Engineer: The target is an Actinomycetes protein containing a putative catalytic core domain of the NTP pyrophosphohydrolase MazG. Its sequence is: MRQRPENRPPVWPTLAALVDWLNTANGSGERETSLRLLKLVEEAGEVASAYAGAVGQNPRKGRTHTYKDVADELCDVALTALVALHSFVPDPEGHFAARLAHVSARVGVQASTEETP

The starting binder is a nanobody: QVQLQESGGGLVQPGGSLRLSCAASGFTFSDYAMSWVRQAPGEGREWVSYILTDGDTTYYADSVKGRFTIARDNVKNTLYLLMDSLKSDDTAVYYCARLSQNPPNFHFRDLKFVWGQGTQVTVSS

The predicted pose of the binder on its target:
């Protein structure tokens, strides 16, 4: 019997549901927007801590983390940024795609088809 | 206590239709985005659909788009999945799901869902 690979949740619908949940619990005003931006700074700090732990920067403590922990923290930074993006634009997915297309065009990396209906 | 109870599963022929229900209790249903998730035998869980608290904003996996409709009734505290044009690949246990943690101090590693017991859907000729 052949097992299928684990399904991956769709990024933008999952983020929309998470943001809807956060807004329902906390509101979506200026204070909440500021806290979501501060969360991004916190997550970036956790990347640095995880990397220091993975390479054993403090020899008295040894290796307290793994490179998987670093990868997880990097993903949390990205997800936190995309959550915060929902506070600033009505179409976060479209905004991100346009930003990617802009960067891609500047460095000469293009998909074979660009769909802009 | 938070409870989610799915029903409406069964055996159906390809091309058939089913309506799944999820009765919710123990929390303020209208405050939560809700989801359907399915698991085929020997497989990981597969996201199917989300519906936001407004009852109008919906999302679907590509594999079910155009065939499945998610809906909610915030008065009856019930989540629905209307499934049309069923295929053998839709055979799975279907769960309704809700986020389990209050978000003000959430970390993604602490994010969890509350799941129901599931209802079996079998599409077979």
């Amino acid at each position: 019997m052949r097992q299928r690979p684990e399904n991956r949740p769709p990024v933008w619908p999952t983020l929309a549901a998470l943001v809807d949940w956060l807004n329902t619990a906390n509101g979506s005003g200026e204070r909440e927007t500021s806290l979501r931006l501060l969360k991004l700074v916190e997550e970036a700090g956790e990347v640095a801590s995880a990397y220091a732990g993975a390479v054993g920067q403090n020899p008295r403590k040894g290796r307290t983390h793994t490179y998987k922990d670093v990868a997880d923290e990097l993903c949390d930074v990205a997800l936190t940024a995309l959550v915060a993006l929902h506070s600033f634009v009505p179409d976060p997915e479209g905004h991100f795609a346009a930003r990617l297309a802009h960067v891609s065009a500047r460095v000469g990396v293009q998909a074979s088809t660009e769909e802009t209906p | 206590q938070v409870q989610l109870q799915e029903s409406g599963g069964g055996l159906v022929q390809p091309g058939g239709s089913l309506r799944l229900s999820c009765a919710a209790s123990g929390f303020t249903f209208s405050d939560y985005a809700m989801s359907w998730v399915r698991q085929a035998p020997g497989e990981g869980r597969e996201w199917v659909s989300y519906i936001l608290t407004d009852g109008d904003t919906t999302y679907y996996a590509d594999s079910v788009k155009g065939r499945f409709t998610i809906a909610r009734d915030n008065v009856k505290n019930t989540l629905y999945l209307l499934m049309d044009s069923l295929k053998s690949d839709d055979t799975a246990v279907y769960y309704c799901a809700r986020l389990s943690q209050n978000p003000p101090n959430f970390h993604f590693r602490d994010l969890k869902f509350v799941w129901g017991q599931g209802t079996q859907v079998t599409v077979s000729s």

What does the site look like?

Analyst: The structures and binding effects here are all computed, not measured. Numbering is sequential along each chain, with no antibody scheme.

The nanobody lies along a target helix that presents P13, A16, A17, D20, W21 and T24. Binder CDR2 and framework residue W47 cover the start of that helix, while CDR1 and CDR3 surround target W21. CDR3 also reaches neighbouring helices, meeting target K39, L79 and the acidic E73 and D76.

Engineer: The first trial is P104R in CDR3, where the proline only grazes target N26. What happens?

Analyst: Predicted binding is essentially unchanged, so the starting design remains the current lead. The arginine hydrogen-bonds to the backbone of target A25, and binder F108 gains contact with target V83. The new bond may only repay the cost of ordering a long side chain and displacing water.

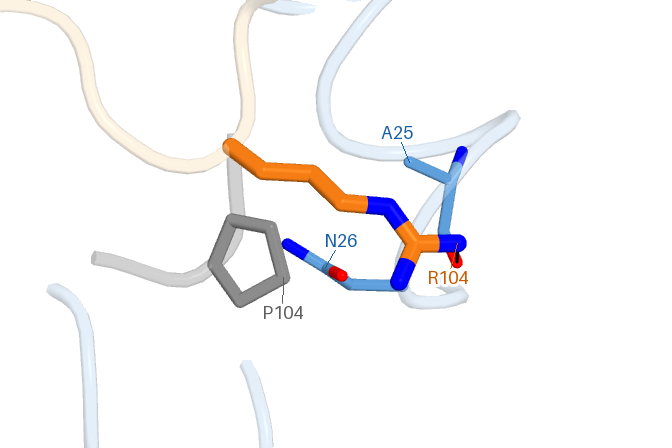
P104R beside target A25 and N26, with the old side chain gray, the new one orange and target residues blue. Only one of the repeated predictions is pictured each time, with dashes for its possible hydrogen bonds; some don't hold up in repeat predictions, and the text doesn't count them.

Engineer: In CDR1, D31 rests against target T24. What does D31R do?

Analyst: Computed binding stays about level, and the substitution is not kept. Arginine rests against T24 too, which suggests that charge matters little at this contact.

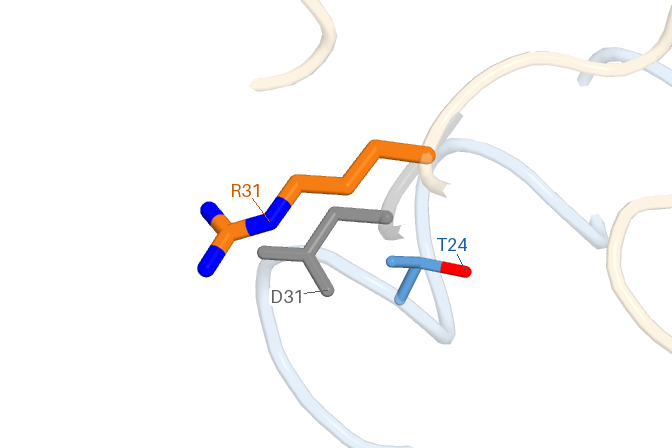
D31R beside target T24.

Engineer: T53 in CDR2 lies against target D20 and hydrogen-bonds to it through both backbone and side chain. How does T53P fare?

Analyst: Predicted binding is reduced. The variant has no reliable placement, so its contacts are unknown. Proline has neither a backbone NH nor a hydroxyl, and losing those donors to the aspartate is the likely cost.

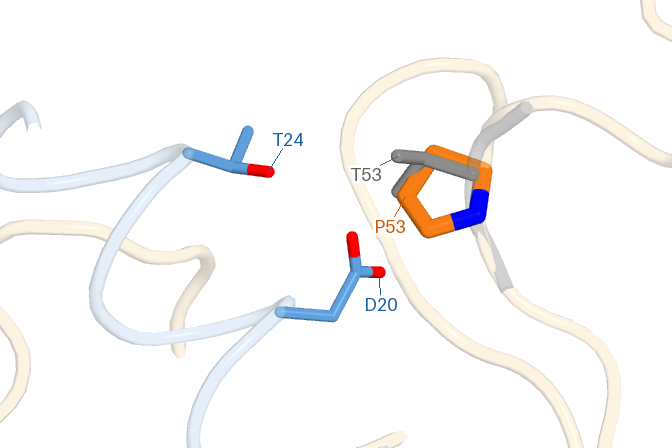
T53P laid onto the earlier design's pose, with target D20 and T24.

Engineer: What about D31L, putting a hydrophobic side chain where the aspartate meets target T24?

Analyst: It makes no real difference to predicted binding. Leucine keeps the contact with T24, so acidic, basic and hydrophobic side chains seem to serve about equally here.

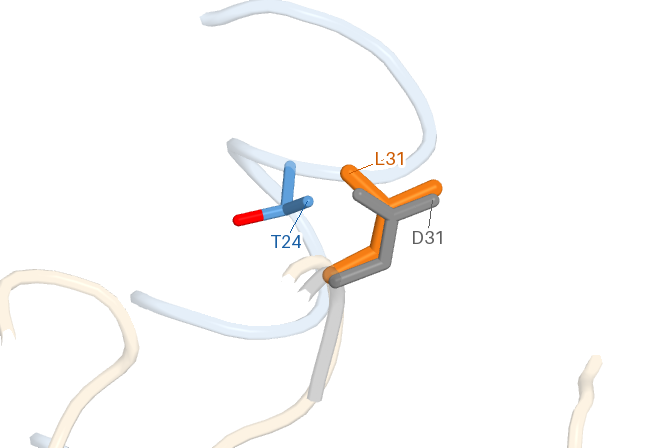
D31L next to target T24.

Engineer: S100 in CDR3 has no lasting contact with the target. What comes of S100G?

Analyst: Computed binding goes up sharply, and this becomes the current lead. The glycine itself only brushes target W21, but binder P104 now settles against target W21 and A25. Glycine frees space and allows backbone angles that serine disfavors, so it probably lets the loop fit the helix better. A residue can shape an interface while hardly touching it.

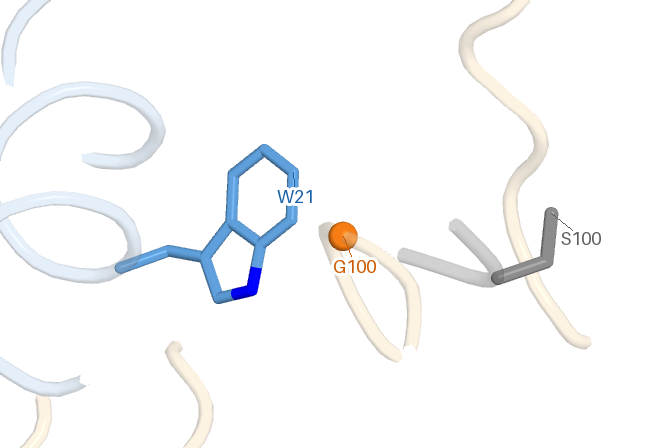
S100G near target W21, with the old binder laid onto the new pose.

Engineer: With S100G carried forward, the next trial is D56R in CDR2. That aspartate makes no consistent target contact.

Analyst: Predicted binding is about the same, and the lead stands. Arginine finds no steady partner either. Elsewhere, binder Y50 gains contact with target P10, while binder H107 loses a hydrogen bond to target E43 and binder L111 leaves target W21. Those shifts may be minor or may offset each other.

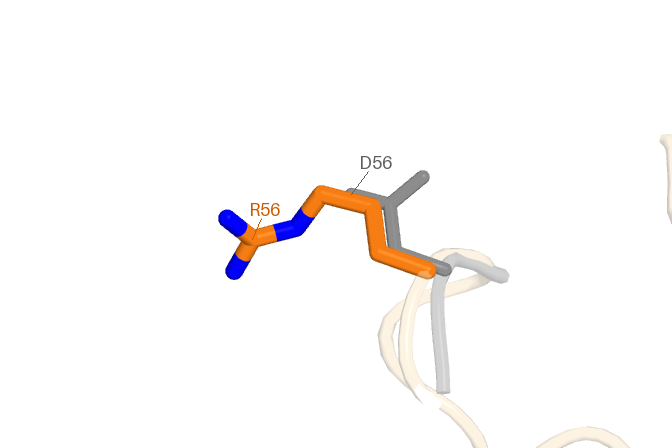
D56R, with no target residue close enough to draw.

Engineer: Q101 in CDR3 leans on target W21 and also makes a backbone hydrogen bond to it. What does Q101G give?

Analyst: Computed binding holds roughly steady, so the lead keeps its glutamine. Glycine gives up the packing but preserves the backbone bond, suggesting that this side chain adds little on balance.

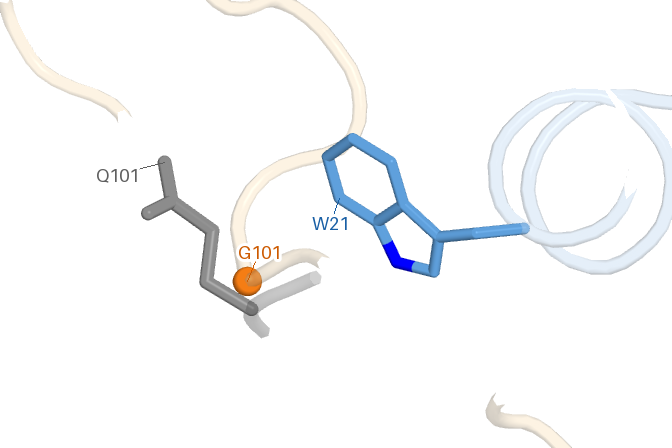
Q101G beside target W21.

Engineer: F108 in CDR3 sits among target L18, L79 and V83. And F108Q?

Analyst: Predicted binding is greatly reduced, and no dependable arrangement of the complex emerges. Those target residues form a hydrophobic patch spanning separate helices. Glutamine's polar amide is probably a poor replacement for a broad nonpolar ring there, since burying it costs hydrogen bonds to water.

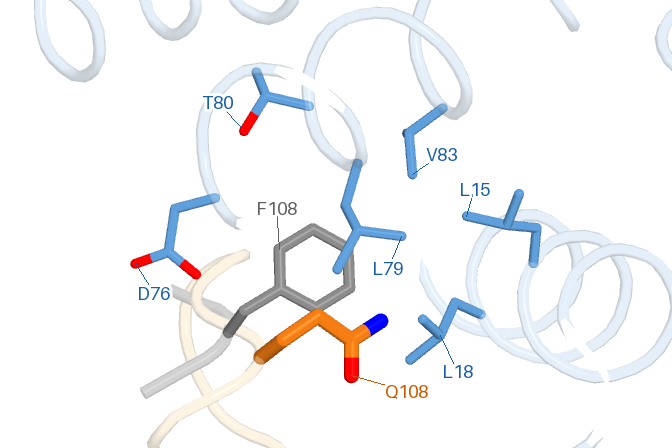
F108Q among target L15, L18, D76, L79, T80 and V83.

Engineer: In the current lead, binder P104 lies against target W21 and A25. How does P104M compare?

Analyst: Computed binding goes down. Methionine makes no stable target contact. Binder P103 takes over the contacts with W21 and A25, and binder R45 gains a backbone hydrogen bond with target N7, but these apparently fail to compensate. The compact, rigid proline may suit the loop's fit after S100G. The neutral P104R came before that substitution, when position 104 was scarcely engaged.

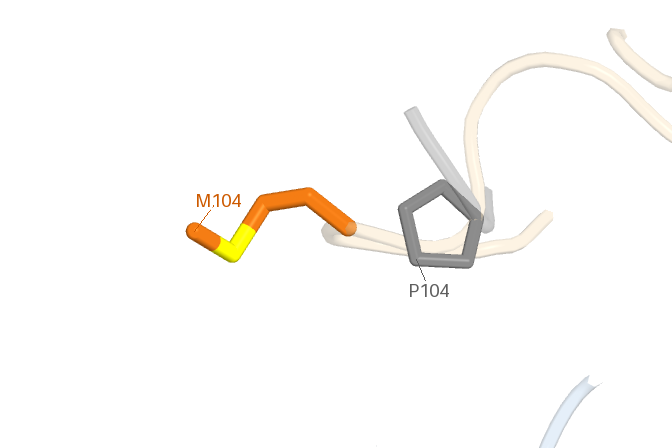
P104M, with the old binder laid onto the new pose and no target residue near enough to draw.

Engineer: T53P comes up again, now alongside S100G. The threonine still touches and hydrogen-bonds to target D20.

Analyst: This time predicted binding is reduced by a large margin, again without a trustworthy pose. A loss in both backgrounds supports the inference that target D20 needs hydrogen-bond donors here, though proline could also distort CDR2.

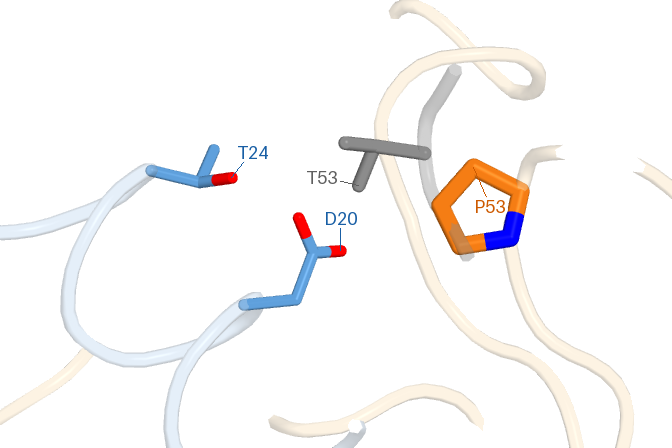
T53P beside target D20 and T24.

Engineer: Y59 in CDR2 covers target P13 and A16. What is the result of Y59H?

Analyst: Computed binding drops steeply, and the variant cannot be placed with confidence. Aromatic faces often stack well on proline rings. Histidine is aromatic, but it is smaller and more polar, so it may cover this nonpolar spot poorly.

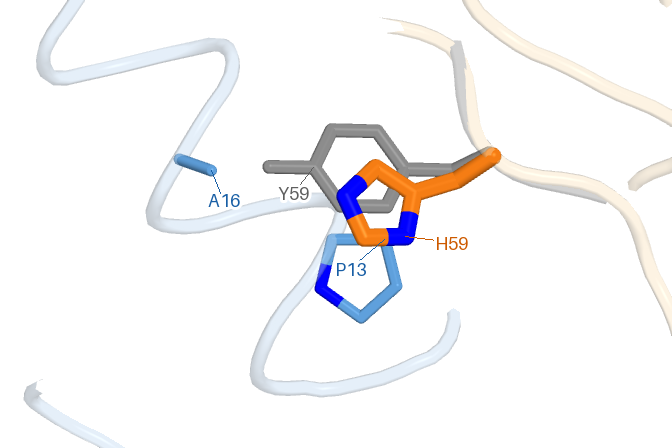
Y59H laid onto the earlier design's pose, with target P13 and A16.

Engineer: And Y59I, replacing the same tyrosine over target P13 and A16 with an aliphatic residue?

==============================

__EXERCISE GOAL__
Word for word, write out the lines above running from the one with "Analyst: Computed binding stays" up to and including the one with "D31R beside target T24.". Drop any picture.

__SOLVED EXERCISE__
Analyst: Computed binding stays about level, and the substitution is not kept. Arginine rests against T24 too, which suggests that charge matters little at this contact.

D31R beside target T24.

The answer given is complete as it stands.